И он обратился к своим воинам:
– Кто из сыновей доблестных апачей займется этим трусом?
Ответа не последовало.
– Значит, никто?
Опять молчание.
– Уфф! Этот убийца недостоин, чтобы мы его убили. И с Клеки-Петрой мы его не похороним. Не может жаба попасть в страну мертвых вместе с лебедем! Отвяжите его!
Двое юношей быстро подскочили к Рэттлеру и отвязали его от гроба.
Рэттлер издал радостный вопль и позволил увести себя к реке. Его спихнули в воду, он погрузился с головой, моментально вынырнул и лег на спину; руки у него были связаны, зато ноги свободны, и он быстро поплыл вперед.
Юноши стояли на берегу и наблюдали за ним. Инчу-Чуна приказал:
– Возьмите ружья и цельтесь в голову!
Индейцы подбежали и взяли ружья, встали на колено и начали целиться Рэттлеру в голову.
– Не стреляйте, ради Бога, не стреляйте! – страшно закричал Рэттлер.
Через мгновение с простреленной головой он скрылся под водой.
На сей раз прозвучал клич победы, как это было принято при смерти противника.
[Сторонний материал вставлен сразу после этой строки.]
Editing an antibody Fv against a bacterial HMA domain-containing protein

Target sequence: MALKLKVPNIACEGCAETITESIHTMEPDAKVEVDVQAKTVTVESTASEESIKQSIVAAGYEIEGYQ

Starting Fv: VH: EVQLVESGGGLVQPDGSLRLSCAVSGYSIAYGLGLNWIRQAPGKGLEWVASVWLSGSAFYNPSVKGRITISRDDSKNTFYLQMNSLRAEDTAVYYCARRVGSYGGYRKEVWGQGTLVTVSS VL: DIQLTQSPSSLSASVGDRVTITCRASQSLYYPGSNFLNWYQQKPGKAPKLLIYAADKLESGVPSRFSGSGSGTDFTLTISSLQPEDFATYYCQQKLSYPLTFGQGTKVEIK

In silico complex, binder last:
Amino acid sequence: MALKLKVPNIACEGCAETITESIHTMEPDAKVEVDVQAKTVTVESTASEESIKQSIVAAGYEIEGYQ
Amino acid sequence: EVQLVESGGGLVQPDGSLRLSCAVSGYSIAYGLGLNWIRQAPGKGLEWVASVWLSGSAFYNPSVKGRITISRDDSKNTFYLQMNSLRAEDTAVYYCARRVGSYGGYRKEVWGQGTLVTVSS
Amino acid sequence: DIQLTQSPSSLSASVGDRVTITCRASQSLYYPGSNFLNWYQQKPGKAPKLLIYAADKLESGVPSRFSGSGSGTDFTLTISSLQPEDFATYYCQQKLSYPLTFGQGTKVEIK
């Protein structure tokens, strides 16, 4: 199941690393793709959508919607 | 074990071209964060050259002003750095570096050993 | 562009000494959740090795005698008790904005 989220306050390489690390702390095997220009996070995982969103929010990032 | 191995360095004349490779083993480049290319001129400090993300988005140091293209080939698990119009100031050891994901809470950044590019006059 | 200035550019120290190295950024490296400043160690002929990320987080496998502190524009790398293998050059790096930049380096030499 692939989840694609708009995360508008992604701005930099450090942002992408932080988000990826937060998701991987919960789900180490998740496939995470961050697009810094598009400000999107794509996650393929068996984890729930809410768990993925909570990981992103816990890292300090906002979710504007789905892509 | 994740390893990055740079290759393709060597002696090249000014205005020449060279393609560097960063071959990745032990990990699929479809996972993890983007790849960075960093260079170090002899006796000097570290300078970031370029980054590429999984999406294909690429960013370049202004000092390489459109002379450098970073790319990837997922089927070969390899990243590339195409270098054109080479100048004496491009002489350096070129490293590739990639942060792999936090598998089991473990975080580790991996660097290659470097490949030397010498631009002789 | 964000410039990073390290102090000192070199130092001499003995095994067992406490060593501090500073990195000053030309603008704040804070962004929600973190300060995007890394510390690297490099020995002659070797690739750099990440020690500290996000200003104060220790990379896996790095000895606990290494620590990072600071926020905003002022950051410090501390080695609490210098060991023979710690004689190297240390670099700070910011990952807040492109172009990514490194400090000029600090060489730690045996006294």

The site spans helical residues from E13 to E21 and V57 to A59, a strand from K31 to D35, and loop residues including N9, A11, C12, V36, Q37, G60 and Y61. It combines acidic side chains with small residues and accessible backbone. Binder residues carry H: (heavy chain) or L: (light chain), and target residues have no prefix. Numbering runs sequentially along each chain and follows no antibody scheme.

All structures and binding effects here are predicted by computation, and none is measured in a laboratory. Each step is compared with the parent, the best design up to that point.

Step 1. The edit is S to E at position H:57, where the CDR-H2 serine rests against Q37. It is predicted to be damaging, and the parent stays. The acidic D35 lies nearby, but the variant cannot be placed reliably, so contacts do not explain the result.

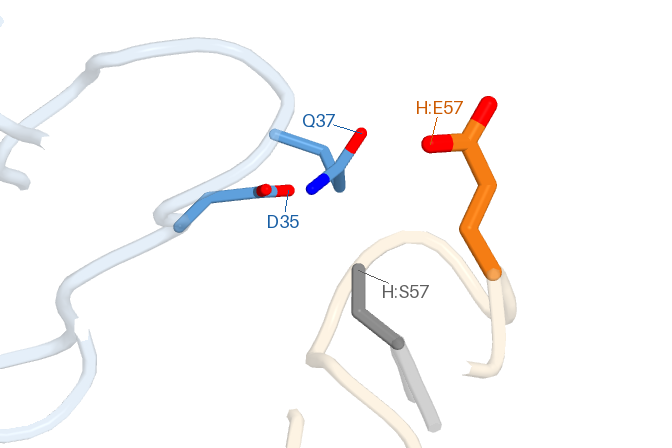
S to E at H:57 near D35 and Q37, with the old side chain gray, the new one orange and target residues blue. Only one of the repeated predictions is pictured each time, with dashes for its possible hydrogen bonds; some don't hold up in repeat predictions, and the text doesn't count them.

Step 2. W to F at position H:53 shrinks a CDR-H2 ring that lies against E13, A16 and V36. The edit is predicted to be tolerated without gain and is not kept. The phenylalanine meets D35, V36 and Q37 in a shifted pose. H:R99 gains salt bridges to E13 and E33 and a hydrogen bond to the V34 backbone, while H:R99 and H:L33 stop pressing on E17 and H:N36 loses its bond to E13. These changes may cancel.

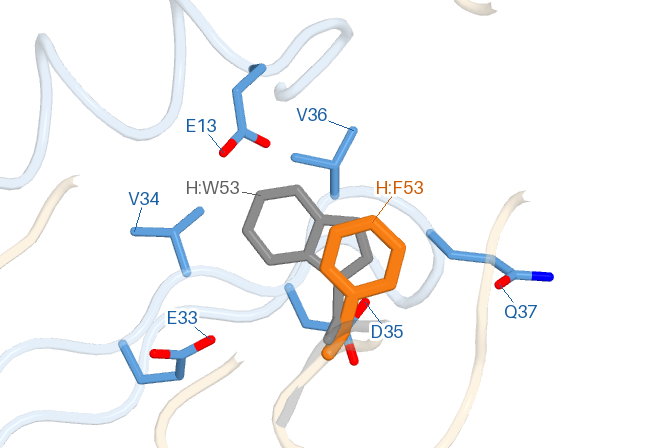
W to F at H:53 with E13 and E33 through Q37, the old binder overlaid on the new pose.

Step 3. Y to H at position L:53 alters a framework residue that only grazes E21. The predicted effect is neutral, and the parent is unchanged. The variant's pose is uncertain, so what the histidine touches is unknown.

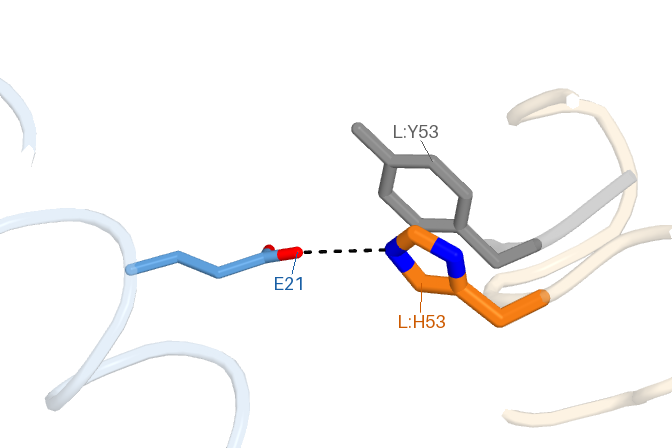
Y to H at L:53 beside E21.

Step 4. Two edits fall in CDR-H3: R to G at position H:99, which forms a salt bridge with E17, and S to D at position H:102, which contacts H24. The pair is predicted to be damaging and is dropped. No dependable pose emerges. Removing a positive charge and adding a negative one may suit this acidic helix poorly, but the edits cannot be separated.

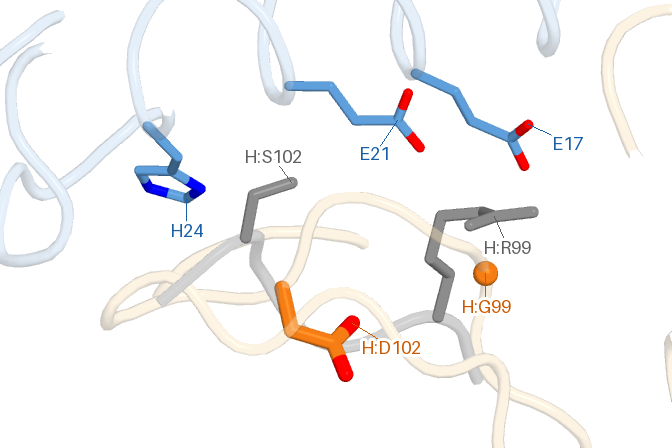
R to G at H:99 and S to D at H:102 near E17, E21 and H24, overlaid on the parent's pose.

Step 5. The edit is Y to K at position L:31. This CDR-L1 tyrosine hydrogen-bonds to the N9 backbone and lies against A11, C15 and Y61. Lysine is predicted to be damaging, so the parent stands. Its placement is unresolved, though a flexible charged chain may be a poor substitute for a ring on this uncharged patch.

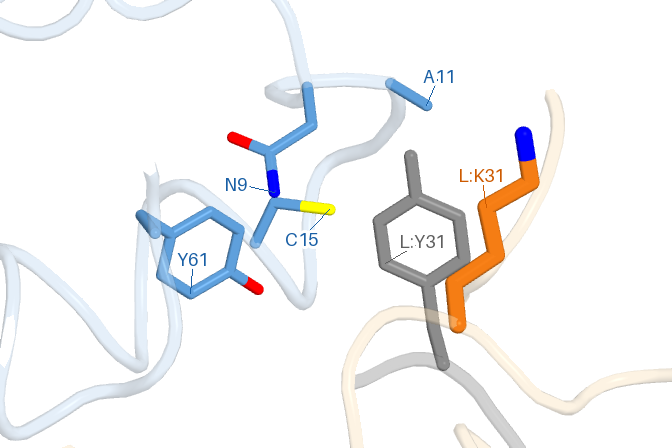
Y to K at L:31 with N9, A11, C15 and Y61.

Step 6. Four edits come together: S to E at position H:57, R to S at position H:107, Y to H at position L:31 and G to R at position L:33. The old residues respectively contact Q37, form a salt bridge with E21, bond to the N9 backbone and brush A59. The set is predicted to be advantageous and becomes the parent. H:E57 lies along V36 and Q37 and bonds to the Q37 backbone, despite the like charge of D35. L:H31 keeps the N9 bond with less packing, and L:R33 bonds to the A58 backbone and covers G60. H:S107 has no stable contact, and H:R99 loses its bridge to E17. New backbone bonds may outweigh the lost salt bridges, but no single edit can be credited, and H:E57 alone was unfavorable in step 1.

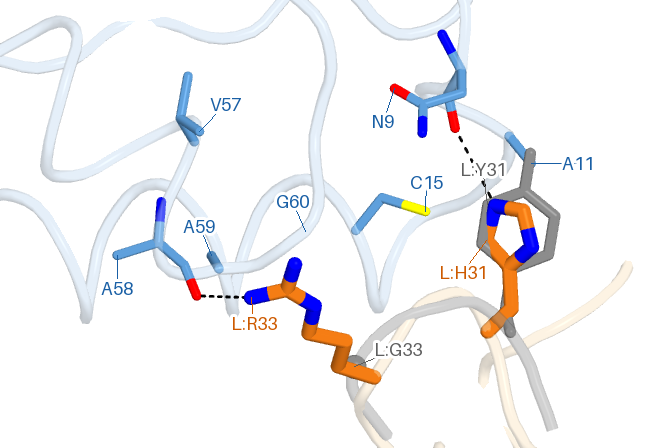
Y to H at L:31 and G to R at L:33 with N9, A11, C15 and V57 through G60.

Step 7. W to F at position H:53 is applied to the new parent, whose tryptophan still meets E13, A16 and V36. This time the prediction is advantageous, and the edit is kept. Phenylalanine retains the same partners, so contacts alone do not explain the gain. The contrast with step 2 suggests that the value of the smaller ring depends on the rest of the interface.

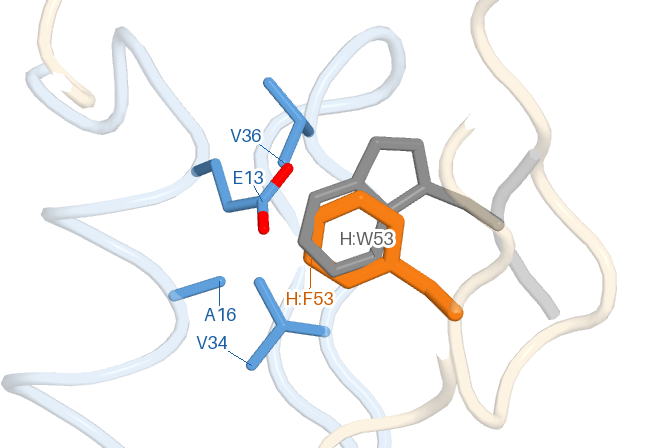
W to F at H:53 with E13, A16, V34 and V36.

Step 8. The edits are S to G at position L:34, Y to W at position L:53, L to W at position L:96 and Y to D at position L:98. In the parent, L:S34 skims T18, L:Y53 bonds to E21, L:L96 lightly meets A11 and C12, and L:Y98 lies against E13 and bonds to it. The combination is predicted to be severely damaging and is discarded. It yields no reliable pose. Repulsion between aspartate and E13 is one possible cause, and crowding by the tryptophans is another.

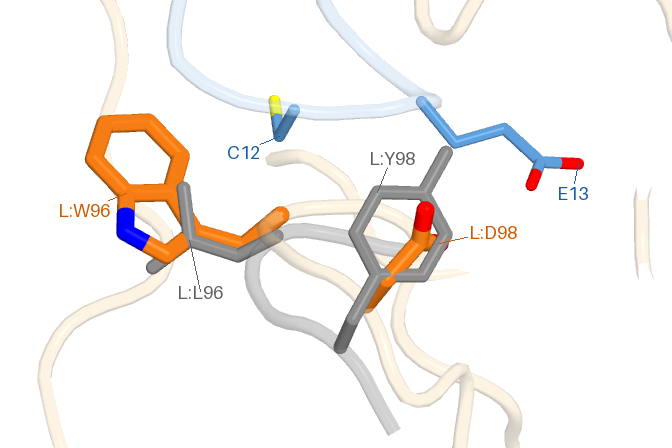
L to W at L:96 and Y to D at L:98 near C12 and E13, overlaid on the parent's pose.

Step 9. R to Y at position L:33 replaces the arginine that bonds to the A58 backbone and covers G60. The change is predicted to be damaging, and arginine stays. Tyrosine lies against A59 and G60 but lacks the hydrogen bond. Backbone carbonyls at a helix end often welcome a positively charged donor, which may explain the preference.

Презренный трус был его достоин. Индейцы вверили реке судьбу Рэттлера, так велико было их отвращение к нему. Возможно, он был ранен или просто нырнул поглубже, как в свое время сделал я, чтобы затем выскочить в каком-нибудь тихом местечке, но индейцы посчитали недостойным себя долее заниматься презренным трусом.
Инчу-Чуна подошел ко мне.
– Мой белый брат доволен мной?
– Да, спасибо тебе!
– Не надо благодарности, я и без твоей просьбы поступил бы точно так же. Сегодня ты видел, чем отличаемся мы, язычники, от вас, христиан, храбрые краснокожие воины – от белых трусов. Бледнолицые способны на любое преступление, но, когда приходит час проявить мужество, скулят от страха, как собаки при виде палки.